* WHAT TO WORK ON: Please filter the listing below and copy out the lines that hold "packing".
##### DATA SHOWN
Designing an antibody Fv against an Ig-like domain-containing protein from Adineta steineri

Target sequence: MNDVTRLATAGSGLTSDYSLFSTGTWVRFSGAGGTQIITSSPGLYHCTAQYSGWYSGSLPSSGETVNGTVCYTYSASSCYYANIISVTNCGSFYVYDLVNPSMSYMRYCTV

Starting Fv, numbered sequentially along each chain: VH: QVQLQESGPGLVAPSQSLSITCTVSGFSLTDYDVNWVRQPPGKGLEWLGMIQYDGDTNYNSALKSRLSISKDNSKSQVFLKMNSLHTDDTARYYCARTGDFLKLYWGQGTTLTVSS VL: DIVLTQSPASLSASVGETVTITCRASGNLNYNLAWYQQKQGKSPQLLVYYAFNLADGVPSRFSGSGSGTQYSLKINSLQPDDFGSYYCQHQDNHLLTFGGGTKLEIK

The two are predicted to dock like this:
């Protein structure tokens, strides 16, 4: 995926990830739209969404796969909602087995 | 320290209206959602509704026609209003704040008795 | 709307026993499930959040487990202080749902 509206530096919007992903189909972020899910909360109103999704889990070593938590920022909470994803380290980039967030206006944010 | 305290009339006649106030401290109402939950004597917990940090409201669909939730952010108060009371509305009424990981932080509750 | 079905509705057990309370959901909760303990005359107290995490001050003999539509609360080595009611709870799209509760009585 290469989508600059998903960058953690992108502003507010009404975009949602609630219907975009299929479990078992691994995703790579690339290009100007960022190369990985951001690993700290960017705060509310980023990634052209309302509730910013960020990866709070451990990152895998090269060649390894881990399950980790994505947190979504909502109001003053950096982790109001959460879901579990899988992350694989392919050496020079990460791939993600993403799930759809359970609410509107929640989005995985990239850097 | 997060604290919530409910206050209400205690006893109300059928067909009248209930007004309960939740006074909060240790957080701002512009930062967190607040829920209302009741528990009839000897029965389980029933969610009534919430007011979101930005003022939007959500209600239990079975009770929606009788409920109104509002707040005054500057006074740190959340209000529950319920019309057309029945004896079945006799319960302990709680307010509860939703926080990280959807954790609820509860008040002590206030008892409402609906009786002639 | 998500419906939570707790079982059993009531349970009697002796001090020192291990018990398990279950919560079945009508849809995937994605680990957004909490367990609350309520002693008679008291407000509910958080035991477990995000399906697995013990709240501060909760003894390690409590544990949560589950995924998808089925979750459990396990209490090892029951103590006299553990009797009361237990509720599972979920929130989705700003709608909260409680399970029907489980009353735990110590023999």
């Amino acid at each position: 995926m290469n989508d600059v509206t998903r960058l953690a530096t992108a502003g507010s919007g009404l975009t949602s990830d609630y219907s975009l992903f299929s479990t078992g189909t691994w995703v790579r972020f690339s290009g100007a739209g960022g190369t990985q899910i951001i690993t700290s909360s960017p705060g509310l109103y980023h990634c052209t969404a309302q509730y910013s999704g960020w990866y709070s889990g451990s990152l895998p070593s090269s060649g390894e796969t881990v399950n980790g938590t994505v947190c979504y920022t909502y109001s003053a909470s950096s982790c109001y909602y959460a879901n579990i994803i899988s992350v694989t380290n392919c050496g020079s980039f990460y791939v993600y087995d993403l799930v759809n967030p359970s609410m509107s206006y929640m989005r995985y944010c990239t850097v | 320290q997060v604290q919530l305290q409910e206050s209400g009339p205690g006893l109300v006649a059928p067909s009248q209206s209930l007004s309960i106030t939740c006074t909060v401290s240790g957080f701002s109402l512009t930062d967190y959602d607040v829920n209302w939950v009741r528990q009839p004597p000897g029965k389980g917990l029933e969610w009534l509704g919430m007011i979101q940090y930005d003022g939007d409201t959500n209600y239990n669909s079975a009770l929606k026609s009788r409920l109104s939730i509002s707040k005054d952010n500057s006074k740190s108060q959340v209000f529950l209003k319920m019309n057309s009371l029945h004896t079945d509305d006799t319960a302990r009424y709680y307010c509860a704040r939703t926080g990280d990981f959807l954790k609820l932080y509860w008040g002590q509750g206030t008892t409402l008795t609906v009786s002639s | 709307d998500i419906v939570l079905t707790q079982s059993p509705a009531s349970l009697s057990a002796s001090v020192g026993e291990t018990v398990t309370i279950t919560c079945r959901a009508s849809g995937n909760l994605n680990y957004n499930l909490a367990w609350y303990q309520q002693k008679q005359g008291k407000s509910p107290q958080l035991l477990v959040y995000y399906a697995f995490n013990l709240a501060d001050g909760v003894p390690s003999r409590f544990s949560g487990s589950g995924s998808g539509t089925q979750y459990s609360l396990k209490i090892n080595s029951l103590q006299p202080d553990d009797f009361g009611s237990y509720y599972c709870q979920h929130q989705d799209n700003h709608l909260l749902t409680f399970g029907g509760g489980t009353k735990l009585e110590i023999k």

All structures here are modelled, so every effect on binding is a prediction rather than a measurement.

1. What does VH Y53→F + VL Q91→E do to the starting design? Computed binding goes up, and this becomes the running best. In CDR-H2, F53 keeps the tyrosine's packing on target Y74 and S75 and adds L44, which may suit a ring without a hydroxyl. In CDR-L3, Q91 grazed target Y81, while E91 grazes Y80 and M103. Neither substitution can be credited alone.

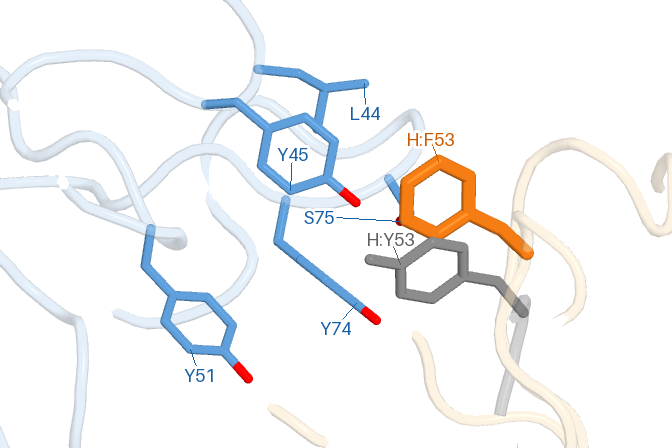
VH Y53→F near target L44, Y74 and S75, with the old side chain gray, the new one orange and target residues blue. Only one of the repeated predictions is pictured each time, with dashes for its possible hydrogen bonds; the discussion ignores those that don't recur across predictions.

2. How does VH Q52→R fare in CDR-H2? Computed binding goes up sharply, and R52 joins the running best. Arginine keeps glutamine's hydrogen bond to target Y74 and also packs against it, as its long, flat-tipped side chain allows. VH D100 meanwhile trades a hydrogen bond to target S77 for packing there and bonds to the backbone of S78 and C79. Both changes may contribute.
##########
* RESPONSE BELOW:
1. What does VH Y53→F + VL Q91→E do to the starting design? Computed binding goes up, and this becomes the running best. In CDR-H2, F53 keeps the tyrosine's packing on target Y74 and S75 and adds L44, which may suit a ring without a hydroxyl. In CDR-L3, Q91 grazed target Y81, while E91 grazes Y80 and M103. Neither substitution can be credited alone.
2. How does VH Q52→R fare in CDR-H2? Computed binding goes up sharply, and R52 joins the running best. Arginine keeps glutamine's hydrogen bond to target Y74 and also packs against it, as its long, flat-tipped side chain allows. VH D100 meanwhile trades a hydrogen bond to target S77 for packing there and bonds to the backbone of S78 and C79. Both changes may contribute.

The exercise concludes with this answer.